Louis Rosen (June 10, 1918 - August 15, 2009) was a nuclear physicist, the "father" of the Los Alamos Neutron Science Center accelerator (LAMPF, now known as LANSCE).

Dr. Rosen held a bachelor's degree and a master's degree from the University of Alabama and a Doctorate in Physics from Pennsylvania State University. He had never taken a course in Nuclear Physics before arriving in Los Alamos.

During World War II, Rosen worked in the Manhattan Project.

==Career==
While most of his colleagues at Los Alamos did not stay, Rosen remained there his entire career, and was still working there two days before his death.

He initiated and led an effort to build in Los Alamos what was then the most intense atom smasher in the world, LAMPF. It accelerated a beam of protons to create an intense beam of pi meson (pion) particles. It was 1000 times more powerful than any previously existing particle accelerator, and was used to study the interaction of pions with other nuclear materials. He called his machine "a badly needed bridge between subnuclear and nuclear physics".

==Personal life==
Dr. Rosen's wife Mary (née Terry), to whom he was married for sixty years, died in 2004.

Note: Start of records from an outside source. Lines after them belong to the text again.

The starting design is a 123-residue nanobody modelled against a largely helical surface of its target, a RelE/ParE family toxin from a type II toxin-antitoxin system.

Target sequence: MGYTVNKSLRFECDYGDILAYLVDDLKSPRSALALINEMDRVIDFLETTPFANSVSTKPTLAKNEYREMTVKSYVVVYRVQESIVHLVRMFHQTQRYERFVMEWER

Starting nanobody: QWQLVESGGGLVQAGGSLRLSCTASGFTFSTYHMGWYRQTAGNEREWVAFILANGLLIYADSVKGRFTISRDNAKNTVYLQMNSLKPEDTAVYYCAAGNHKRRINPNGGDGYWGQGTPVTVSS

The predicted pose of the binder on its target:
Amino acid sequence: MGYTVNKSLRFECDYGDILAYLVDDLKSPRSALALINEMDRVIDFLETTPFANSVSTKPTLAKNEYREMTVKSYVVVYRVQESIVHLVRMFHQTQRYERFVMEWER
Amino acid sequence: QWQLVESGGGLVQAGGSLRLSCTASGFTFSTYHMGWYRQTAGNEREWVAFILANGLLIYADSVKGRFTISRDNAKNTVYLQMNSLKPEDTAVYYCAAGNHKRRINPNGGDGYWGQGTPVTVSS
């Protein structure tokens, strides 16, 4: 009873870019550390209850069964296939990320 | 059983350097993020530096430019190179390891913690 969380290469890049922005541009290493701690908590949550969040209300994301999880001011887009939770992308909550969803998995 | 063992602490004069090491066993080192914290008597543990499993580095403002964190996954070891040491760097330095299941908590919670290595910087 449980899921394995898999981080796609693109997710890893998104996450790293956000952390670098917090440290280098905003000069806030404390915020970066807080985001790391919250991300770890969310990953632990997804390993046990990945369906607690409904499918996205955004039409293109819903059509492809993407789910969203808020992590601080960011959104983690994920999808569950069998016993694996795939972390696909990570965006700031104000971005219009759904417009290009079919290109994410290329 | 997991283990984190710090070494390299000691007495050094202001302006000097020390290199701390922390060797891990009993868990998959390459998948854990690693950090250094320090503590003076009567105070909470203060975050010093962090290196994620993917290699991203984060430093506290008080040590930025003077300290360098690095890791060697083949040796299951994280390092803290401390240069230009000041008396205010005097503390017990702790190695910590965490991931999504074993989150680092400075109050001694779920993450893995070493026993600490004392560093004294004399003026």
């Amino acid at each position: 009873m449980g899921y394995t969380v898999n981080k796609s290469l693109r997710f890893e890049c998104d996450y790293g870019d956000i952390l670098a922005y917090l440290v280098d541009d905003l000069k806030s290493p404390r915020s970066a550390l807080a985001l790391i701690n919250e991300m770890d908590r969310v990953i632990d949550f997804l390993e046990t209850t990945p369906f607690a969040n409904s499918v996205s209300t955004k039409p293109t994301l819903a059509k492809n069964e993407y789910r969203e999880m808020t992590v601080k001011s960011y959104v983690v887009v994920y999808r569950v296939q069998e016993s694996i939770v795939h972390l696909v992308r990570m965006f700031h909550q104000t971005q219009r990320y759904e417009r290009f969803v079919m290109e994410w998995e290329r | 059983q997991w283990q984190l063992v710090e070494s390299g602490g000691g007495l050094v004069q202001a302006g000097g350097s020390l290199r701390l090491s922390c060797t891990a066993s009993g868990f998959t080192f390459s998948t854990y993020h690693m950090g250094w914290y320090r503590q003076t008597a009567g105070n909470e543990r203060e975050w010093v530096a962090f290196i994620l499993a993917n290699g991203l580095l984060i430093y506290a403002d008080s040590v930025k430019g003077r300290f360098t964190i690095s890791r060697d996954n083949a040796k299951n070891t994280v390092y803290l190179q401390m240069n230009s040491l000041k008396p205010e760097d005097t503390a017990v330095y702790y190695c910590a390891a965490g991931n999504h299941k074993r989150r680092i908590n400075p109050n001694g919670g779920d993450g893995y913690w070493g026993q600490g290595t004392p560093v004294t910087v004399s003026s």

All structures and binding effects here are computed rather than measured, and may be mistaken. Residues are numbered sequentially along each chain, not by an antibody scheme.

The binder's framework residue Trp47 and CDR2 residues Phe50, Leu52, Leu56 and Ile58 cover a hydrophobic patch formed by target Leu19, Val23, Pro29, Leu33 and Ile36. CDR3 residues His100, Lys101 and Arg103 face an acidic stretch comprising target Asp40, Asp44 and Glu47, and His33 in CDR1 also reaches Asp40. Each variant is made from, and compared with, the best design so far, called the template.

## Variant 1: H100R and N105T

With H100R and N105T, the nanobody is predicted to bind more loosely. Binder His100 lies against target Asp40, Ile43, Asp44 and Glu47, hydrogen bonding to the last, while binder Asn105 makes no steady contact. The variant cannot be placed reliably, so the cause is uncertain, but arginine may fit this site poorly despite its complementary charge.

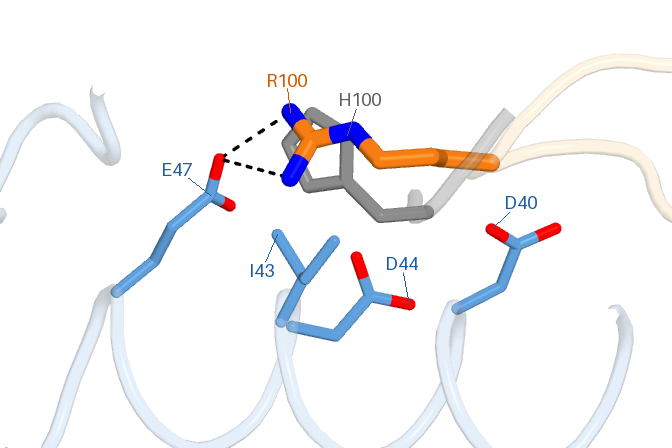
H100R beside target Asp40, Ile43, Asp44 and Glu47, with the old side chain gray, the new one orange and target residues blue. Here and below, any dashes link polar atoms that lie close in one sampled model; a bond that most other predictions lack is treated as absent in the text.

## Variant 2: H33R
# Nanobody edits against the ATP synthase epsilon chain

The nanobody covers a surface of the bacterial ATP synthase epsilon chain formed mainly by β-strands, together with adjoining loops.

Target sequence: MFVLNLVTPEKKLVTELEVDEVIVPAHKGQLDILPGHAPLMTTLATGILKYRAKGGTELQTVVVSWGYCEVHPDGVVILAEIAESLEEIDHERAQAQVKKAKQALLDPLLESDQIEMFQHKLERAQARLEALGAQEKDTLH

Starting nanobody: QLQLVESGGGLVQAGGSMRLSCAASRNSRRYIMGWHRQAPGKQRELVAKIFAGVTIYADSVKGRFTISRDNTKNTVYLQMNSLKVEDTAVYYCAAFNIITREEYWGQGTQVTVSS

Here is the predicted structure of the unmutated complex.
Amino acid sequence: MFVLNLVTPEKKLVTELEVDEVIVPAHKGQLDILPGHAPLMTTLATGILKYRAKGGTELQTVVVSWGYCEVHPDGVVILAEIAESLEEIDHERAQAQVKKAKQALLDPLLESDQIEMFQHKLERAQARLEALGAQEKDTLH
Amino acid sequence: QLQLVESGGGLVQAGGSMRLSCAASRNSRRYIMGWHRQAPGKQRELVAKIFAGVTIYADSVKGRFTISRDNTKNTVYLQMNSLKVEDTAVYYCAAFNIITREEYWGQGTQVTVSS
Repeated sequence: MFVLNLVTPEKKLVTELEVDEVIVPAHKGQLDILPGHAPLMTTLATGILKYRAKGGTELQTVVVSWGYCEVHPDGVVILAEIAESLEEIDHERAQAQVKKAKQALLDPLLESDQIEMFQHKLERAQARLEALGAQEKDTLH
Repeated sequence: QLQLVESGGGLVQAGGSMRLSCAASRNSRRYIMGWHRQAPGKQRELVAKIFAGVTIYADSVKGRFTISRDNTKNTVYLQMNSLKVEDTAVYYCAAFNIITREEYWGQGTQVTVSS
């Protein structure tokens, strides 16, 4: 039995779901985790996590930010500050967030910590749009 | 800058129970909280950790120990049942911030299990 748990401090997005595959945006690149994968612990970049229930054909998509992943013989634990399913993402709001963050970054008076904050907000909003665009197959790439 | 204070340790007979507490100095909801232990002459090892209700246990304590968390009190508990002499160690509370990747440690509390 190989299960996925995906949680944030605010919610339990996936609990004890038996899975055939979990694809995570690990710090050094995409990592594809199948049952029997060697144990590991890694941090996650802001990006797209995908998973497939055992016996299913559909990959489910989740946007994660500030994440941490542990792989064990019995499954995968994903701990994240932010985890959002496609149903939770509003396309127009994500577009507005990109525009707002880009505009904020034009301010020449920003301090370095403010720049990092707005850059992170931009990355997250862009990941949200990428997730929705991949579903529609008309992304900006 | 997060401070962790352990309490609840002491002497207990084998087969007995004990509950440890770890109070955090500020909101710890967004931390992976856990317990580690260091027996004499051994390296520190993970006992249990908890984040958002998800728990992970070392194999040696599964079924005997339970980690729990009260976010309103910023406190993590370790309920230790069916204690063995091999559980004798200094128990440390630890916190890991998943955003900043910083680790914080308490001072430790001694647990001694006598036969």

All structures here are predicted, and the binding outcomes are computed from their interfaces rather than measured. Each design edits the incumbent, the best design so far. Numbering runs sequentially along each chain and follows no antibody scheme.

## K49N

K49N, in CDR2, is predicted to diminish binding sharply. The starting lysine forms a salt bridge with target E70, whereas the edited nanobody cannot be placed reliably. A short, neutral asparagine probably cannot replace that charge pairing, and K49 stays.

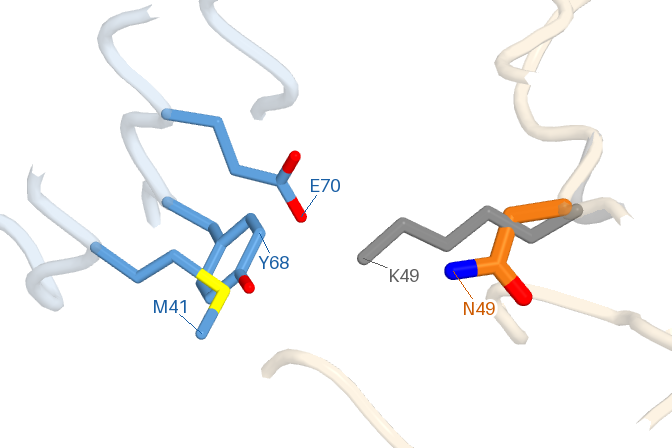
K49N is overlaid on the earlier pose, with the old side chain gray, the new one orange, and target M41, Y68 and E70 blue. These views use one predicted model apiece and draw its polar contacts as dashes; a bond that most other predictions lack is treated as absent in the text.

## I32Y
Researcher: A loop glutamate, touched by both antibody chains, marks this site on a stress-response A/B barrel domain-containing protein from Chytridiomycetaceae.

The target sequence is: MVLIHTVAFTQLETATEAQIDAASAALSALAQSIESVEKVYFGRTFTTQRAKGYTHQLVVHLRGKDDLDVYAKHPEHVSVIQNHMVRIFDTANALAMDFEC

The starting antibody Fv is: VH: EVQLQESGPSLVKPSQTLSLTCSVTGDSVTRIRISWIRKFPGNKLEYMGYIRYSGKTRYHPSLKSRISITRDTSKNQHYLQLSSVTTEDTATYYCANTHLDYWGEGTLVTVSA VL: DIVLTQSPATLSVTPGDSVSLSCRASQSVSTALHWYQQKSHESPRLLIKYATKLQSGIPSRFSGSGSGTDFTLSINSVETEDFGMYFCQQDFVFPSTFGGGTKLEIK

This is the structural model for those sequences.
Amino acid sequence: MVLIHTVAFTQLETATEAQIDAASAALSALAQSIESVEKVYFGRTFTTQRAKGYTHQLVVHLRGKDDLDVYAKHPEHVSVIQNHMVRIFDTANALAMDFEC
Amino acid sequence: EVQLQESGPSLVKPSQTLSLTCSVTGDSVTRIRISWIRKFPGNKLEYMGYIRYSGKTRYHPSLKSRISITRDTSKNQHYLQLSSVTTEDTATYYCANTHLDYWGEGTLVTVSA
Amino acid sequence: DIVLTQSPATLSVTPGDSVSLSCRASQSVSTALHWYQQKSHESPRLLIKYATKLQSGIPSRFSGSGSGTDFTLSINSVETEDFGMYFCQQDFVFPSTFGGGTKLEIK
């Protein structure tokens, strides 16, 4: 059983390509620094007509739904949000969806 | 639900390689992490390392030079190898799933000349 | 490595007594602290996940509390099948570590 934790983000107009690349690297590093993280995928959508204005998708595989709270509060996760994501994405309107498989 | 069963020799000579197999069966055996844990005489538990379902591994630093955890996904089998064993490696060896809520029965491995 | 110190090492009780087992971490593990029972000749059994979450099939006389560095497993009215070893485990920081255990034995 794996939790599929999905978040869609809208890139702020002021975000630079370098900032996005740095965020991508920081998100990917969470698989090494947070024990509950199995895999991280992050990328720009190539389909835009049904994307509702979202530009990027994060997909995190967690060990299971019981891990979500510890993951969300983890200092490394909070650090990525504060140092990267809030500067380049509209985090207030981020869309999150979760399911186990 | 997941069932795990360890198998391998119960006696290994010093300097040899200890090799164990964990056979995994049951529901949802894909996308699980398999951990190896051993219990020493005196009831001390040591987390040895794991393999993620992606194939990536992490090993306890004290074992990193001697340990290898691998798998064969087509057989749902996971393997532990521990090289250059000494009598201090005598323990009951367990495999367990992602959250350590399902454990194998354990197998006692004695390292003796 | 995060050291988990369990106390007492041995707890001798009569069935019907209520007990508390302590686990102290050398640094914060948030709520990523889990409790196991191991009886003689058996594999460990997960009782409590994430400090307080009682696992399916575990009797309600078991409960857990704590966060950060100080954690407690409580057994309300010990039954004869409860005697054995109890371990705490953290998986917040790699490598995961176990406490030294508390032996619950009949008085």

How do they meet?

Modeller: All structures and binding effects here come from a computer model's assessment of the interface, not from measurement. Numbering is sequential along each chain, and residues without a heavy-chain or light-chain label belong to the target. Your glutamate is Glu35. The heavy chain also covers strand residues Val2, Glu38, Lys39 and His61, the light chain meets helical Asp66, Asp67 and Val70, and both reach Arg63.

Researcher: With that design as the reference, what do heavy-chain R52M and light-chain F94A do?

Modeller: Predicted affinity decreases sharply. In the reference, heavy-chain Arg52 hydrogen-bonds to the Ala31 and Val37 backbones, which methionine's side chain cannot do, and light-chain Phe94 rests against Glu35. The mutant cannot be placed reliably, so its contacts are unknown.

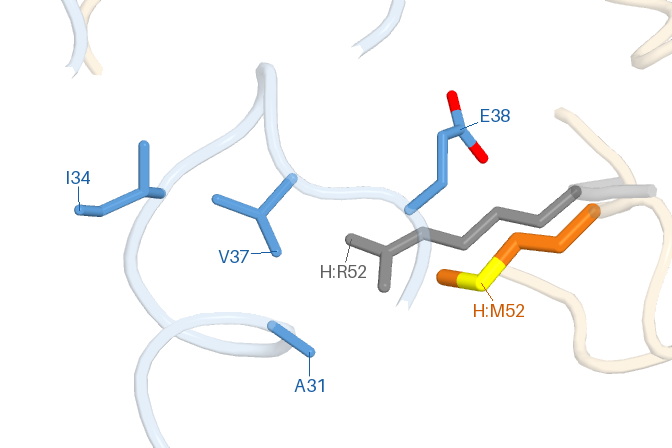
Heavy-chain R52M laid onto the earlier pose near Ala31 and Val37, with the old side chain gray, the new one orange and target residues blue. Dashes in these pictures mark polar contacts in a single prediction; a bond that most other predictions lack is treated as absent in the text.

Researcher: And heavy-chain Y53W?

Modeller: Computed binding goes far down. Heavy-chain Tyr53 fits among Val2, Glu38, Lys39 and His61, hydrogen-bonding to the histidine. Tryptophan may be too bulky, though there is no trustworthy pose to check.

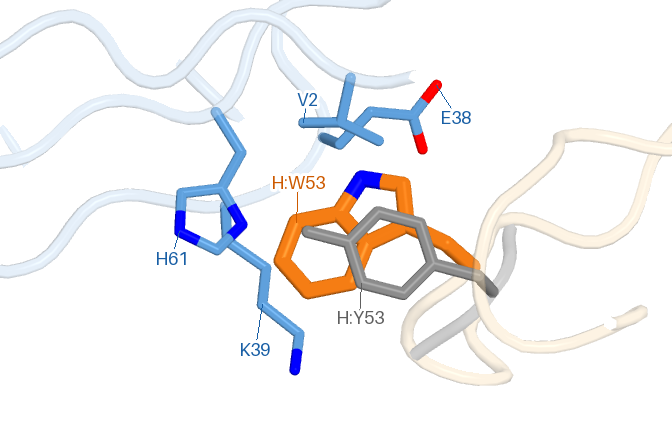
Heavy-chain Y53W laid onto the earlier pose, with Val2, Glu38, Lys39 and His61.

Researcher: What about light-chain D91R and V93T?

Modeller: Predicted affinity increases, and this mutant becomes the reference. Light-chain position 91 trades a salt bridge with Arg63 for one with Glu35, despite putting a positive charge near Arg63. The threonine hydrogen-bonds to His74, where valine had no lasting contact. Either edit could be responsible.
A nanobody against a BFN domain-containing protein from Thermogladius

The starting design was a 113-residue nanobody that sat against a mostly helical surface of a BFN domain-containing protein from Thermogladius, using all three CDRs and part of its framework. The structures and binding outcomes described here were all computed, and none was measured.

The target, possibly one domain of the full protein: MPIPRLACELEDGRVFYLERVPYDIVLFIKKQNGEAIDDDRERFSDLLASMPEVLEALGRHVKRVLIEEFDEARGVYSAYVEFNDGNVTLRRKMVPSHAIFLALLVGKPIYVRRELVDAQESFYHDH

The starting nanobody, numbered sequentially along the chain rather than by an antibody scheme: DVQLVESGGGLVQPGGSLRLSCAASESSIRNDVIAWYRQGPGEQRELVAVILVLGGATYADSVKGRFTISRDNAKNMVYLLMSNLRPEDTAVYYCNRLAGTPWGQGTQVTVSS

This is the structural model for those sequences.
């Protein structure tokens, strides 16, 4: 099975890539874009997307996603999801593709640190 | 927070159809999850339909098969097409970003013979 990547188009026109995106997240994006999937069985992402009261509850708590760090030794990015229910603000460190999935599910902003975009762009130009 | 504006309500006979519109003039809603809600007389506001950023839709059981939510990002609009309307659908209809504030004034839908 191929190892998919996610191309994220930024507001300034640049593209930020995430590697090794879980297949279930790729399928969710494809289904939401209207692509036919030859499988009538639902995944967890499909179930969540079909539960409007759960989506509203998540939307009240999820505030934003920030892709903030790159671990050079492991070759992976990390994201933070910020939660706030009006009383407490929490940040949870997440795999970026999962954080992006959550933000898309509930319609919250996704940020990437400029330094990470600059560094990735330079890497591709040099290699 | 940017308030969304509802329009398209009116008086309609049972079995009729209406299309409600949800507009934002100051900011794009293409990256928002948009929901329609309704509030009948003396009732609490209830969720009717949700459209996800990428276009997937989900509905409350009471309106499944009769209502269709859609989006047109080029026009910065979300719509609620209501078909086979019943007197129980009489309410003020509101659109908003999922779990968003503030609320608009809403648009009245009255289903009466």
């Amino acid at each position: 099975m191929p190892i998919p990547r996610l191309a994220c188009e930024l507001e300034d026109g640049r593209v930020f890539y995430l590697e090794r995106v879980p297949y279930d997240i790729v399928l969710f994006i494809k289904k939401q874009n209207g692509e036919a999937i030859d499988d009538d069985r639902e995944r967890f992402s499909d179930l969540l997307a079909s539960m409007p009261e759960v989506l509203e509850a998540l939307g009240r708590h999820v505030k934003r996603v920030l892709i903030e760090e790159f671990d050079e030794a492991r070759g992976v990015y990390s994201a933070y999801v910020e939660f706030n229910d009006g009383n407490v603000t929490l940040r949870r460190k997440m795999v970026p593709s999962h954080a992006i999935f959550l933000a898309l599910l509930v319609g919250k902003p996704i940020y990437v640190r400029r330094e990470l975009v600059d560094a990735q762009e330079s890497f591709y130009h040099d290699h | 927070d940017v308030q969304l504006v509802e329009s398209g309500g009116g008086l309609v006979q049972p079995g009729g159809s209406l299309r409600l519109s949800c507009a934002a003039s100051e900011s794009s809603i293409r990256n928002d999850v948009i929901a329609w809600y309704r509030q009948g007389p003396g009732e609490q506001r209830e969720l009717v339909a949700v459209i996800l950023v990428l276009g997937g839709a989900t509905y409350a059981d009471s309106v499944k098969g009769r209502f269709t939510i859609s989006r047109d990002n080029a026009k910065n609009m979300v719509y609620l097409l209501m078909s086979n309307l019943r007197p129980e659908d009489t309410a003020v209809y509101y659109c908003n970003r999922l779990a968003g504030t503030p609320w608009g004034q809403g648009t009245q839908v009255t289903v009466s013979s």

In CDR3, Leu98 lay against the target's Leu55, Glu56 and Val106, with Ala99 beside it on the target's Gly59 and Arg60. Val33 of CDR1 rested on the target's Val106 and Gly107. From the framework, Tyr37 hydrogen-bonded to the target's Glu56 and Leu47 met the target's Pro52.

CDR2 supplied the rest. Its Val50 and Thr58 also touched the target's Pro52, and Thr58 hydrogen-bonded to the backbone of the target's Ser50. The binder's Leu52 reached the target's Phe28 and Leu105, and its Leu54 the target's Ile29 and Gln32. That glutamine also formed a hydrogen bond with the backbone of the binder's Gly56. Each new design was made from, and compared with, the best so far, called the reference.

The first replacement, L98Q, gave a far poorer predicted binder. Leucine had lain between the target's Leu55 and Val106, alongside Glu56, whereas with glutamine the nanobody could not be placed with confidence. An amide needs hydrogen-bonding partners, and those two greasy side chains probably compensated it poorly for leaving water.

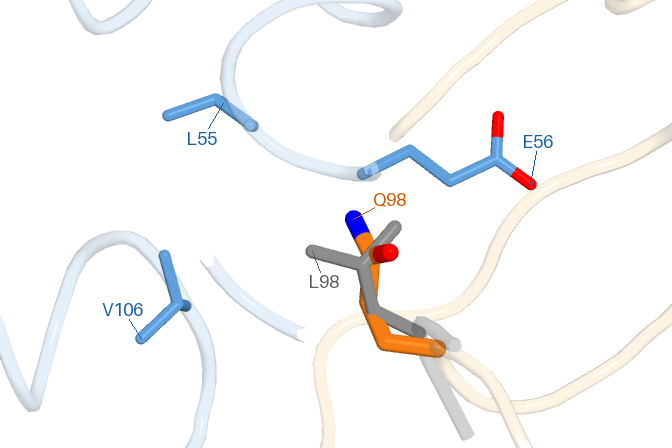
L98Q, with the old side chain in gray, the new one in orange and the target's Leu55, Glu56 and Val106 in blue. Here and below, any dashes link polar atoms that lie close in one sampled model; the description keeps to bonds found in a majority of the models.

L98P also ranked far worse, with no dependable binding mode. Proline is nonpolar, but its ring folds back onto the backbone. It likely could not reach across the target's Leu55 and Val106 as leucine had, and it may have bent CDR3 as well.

Rosen was awarded the Ernest Orlando Lawrence Award in 1963. Other awards included the Guggenheim Fellowship and, in 2002, the Los Alamos National Laboratory medal.

==Death==
Dr. Rosen died of a subdural hematoma in Albuquerque, New Mexico, on August 15, 2009, reported by his granddaughter Ambyr Hardy. He was survived by his brother, Bernard; two grandchildren; and four great grandchildren.